1 sheet on the elemental equations; 1 sheet with the transformer/transducer equations,

2 sheets on vibration related information; 2 sheet related to matrix/numerical methods

Please make sure you take care of your restroom needs before you start the exam. There will be NO bathroom breaks.

Bring a working calculator and backup battery.

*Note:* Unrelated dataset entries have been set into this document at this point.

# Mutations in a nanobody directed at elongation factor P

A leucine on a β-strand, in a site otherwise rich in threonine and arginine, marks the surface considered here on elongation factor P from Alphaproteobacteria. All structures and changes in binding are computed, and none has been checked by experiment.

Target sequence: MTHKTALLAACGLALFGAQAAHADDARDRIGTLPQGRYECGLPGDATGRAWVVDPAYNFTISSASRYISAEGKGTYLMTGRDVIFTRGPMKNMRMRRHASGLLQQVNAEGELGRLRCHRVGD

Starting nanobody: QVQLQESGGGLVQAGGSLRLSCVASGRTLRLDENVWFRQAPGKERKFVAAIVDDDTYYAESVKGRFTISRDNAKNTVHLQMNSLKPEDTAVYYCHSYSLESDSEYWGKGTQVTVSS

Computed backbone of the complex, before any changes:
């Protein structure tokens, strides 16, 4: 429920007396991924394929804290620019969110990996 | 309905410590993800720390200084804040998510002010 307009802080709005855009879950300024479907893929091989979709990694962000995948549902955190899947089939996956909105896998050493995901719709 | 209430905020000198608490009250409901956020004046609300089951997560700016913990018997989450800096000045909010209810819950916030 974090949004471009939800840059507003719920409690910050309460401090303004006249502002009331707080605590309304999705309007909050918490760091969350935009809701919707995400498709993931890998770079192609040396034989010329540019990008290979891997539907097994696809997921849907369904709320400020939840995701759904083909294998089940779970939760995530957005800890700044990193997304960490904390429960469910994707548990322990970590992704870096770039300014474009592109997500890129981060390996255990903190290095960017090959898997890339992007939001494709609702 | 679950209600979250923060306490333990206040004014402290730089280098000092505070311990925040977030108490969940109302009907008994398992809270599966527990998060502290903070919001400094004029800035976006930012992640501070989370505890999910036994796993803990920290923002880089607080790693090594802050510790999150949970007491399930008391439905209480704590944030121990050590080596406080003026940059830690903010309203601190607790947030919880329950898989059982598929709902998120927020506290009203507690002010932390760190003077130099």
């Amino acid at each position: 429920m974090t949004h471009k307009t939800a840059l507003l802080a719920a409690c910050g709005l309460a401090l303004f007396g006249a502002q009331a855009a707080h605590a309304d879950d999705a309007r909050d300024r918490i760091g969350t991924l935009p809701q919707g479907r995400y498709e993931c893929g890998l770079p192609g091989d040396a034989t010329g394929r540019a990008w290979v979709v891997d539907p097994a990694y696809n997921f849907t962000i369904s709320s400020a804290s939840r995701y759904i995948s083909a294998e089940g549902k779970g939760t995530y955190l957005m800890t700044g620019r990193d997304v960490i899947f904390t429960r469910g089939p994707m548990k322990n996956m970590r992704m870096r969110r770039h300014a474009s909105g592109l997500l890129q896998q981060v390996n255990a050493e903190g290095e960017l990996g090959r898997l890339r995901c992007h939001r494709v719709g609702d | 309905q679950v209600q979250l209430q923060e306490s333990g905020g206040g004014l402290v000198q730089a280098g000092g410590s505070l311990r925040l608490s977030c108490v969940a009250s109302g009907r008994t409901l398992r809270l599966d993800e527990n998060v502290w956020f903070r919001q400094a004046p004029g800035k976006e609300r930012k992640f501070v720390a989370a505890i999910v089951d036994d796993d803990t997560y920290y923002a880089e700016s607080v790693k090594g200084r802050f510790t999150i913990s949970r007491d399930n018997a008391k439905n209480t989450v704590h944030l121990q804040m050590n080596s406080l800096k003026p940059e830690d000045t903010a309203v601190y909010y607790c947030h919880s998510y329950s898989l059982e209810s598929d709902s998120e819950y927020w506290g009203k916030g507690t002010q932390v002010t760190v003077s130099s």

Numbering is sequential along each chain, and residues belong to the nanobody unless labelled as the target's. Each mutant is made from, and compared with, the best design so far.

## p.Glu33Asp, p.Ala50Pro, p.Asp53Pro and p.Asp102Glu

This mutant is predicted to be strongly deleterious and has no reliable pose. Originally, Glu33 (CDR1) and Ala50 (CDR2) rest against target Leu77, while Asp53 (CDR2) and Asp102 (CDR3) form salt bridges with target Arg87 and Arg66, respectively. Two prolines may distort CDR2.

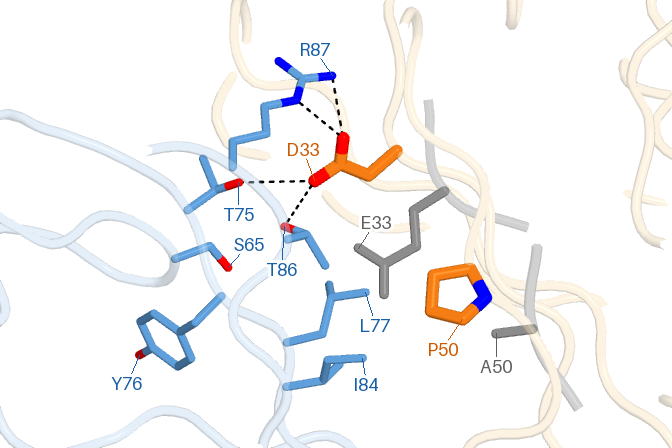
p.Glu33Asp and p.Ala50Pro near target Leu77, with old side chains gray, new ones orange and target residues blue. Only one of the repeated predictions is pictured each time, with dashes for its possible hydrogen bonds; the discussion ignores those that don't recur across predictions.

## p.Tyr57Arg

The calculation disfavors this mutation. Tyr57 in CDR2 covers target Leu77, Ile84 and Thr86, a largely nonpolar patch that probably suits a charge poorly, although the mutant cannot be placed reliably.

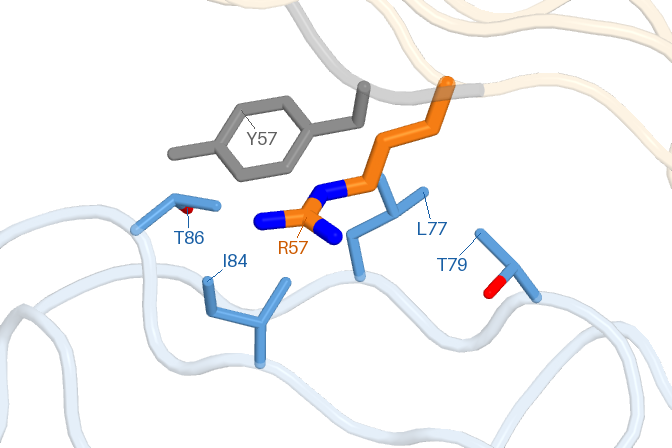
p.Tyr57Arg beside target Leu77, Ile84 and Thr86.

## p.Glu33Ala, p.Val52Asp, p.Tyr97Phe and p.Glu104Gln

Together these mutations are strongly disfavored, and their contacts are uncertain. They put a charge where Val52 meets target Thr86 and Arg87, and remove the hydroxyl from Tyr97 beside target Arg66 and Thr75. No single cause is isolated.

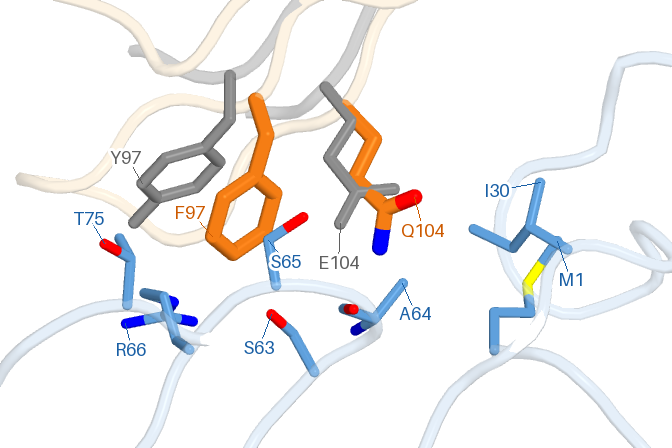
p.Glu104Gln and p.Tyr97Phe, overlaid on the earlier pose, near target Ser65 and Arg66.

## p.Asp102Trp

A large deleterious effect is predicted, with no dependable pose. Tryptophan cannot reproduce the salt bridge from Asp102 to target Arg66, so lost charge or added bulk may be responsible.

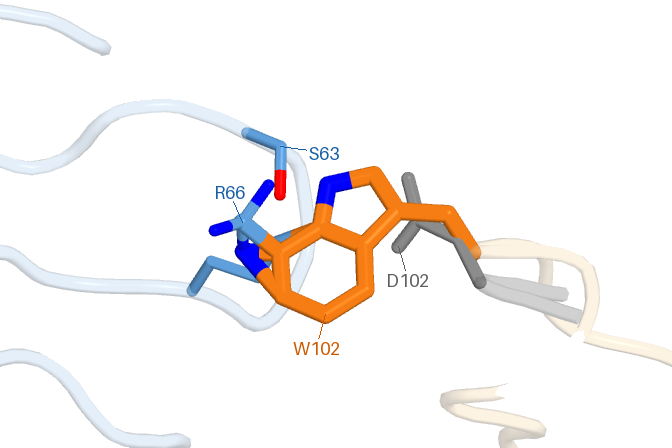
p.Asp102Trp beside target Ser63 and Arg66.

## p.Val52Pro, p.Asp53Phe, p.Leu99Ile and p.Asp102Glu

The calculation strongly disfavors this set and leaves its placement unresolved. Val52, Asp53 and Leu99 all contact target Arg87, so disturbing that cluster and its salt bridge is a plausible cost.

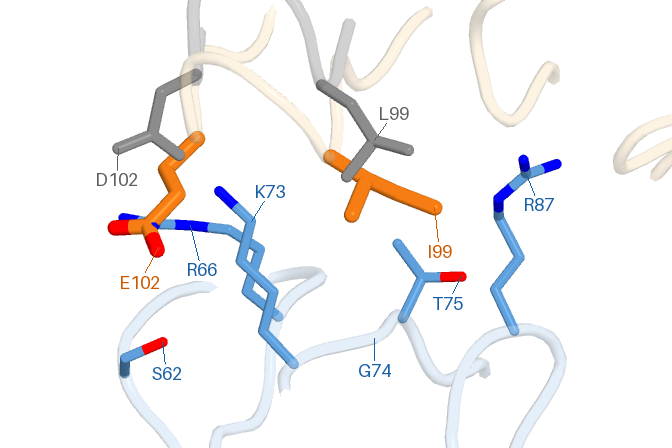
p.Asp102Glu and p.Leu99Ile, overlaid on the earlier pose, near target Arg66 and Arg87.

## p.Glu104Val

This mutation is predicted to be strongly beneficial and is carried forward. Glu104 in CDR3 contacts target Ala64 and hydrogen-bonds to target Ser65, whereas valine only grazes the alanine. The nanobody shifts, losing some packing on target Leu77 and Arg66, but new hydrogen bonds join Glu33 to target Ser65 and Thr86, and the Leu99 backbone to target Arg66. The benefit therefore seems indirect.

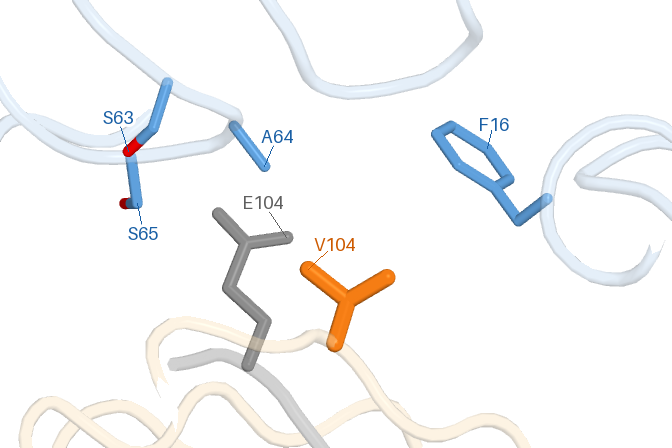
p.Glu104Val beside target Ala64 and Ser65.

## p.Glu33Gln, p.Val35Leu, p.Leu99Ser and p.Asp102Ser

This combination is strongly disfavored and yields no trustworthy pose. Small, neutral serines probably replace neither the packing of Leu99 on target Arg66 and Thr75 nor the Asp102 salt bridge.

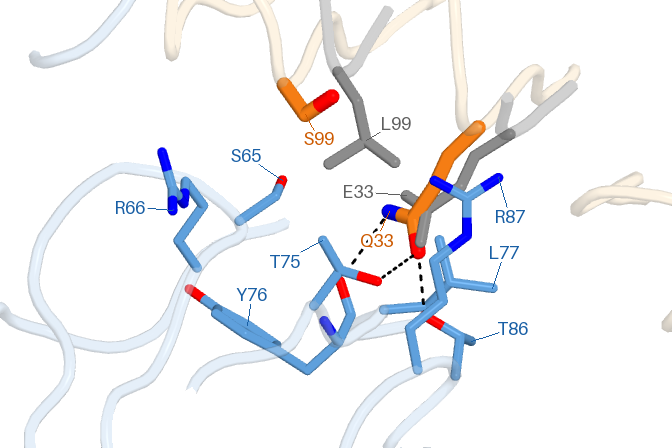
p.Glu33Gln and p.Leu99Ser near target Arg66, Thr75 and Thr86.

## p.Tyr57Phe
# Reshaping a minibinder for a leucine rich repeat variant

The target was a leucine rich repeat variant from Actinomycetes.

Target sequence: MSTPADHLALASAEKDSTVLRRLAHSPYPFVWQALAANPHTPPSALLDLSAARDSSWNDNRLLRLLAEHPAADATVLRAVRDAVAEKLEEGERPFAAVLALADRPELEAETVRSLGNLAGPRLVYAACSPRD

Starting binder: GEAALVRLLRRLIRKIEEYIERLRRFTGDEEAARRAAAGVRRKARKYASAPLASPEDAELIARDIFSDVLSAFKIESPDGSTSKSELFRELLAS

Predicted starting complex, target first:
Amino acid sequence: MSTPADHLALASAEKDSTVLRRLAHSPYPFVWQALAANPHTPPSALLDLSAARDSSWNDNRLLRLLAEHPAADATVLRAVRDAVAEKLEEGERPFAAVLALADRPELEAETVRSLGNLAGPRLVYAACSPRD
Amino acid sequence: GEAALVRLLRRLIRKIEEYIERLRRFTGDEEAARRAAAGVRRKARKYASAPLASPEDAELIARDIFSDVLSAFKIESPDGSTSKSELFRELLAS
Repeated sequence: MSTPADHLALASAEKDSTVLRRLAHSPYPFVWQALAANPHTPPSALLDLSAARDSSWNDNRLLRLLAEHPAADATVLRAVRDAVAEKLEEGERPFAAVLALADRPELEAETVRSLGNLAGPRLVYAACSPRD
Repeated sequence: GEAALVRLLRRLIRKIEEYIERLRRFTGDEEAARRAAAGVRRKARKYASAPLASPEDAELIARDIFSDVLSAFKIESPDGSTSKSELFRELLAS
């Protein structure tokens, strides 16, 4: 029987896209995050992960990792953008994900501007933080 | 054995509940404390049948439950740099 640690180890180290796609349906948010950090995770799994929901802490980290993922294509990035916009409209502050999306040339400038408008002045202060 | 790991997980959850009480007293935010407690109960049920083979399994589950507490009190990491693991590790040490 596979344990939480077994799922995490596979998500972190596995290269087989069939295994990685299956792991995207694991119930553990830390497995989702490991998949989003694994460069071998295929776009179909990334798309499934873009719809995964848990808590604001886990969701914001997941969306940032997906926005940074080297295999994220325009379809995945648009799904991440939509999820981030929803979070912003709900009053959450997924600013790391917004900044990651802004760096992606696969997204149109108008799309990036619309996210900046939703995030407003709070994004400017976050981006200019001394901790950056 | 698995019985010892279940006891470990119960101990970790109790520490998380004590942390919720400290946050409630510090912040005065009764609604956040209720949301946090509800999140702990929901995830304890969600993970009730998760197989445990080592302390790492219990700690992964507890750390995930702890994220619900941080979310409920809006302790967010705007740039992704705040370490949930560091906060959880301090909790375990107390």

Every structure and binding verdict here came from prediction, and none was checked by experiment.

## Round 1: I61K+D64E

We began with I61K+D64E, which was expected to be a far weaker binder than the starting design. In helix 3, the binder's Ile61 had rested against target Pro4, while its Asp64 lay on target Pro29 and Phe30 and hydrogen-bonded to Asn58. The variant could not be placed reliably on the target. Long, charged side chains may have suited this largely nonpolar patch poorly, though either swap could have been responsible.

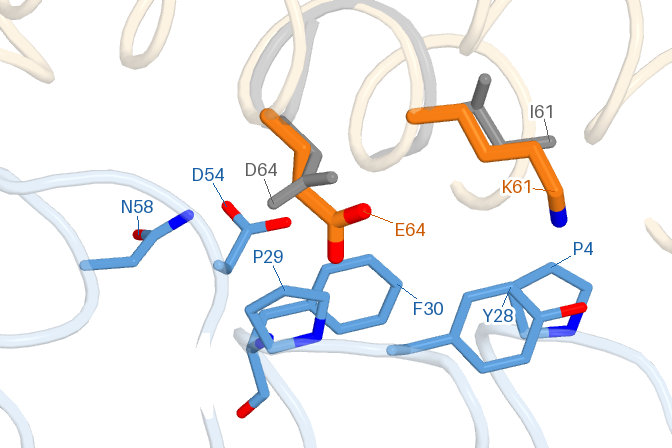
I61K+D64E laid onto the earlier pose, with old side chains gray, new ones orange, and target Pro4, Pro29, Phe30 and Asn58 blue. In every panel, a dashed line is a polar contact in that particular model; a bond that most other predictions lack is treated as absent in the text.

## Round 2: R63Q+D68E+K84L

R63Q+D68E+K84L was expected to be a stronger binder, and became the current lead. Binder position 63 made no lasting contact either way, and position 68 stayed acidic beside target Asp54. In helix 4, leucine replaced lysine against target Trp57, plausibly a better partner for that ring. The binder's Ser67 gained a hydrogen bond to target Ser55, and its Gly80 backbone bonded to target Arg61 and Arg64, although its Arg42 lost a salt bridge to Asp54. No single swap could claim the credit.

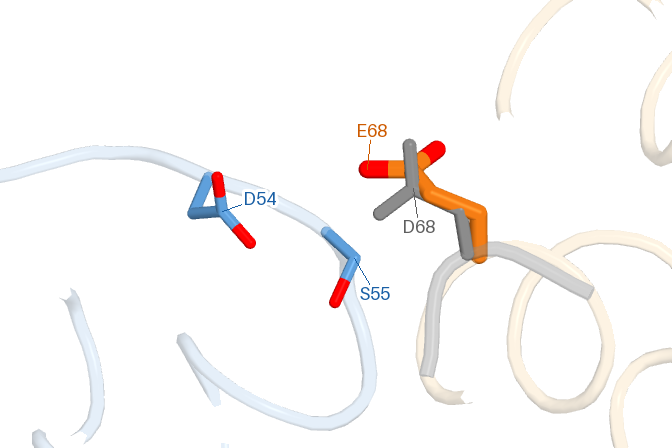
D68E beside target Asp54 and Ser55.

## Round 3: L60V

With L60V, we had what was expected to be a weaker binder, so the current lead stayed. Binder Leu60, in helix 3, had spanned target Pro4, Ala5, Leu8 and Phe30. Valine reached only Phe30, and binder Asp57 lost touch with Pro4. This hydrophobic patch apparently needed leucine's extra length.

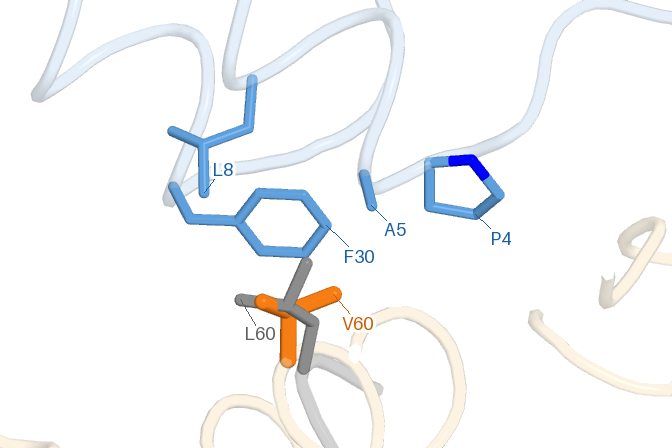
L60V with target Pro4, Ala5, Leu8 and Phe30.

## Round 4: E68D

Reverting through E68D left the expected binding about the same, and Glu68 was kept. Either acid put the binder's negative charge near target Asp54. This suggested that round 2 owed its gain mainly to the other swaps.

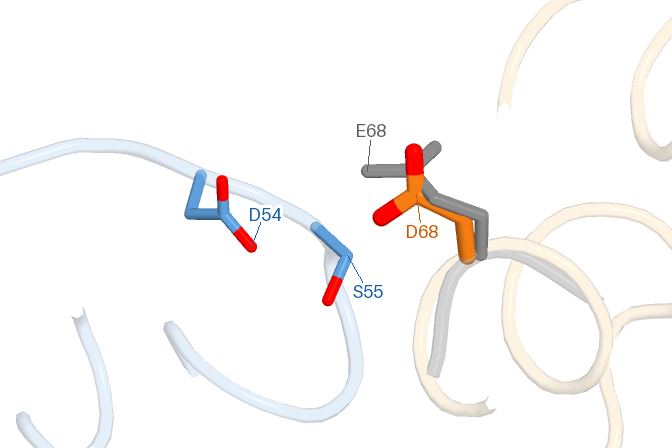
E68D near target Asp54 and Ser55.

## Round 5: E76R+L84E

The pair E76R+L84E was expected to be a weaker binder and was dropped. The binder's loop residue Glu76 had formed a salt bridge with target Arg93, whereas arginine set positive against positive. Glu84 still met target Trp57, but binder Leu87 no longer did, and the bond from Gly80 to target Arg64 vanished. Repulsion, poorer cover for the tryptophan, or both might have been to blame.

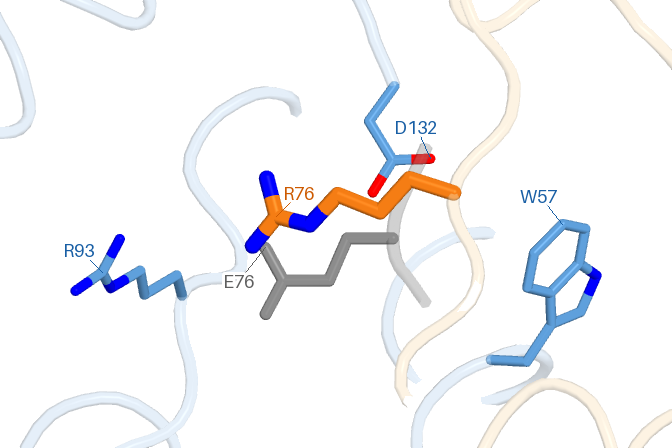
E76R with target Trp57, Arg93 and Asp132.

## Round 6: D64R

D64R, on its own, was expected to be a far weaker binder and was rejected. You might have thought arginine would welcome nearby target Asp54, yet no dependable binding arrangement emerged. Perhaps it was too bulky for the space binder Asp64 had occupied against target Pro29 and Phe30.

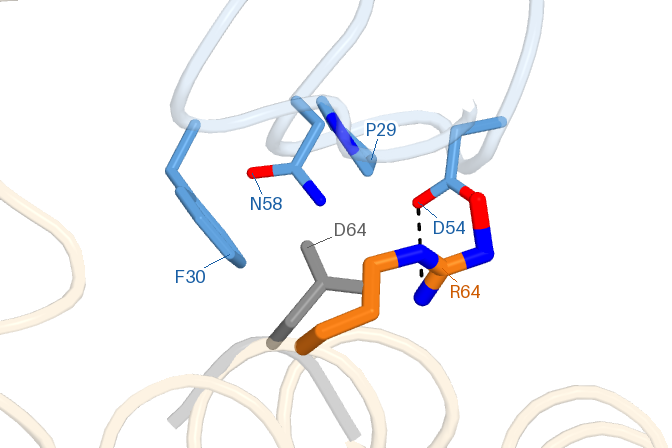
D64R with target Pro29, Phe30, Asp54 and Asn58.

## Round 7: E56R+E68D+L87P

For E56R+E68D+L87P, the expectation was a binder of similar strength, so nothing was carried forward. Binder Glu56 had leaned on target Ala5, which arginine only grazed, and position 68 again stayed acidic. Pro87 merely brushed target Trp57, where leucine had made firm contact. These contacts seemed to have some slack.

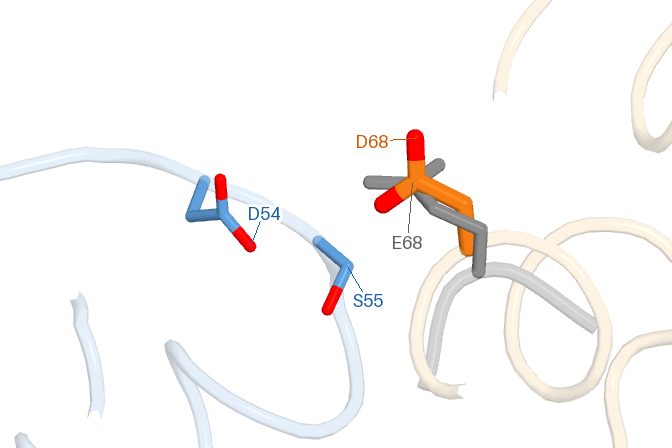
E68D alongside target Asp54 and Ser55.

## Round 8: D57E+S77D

Turn off all cellphones, iPODs.

Come in and take alternate seats as we do with all exams.

Bring pens, pencils and erasers

I will provide exam and paper.

I will return your last exam on Friday 12/2 so that it will help you get ready for the final exam.

With respect to the sheet that you are allowed to bring into the exam in which you have your numerical methods formulas:

Please make sure you have the information for all the numerical methods we discussed either in class and/or in the numerical methods handout given in class, namely

1) Euler

2) Modified Euler

3) Runge-Kutta 2^nd order which is like the modified Euler

4) Runge-Kutta 2^nd order known as the midpoint method

5) Runge-Kutta 3^rd order

6) Runge-Kutta 4^th order

and how to use these methods if you have more than one state variable equation, as well.

In Lecture 28 we discussed and are discussing the solution of problem 9.23 in your books. Note that the solution is tending towards Vm =0.2 m/s which is the steady state solution of the problem due to the step increase to Vm=0.2 m/s that occurs at t=0+. and here is the solution graph. We also discussed the lever transformer (teeter-totter) when the fulcrum is at rest and when it is acted upon by a source. We discussed the linear graph of the two problems and answered some questions.

We will have a review class on 12/5 between 12-1pm in room EC1112.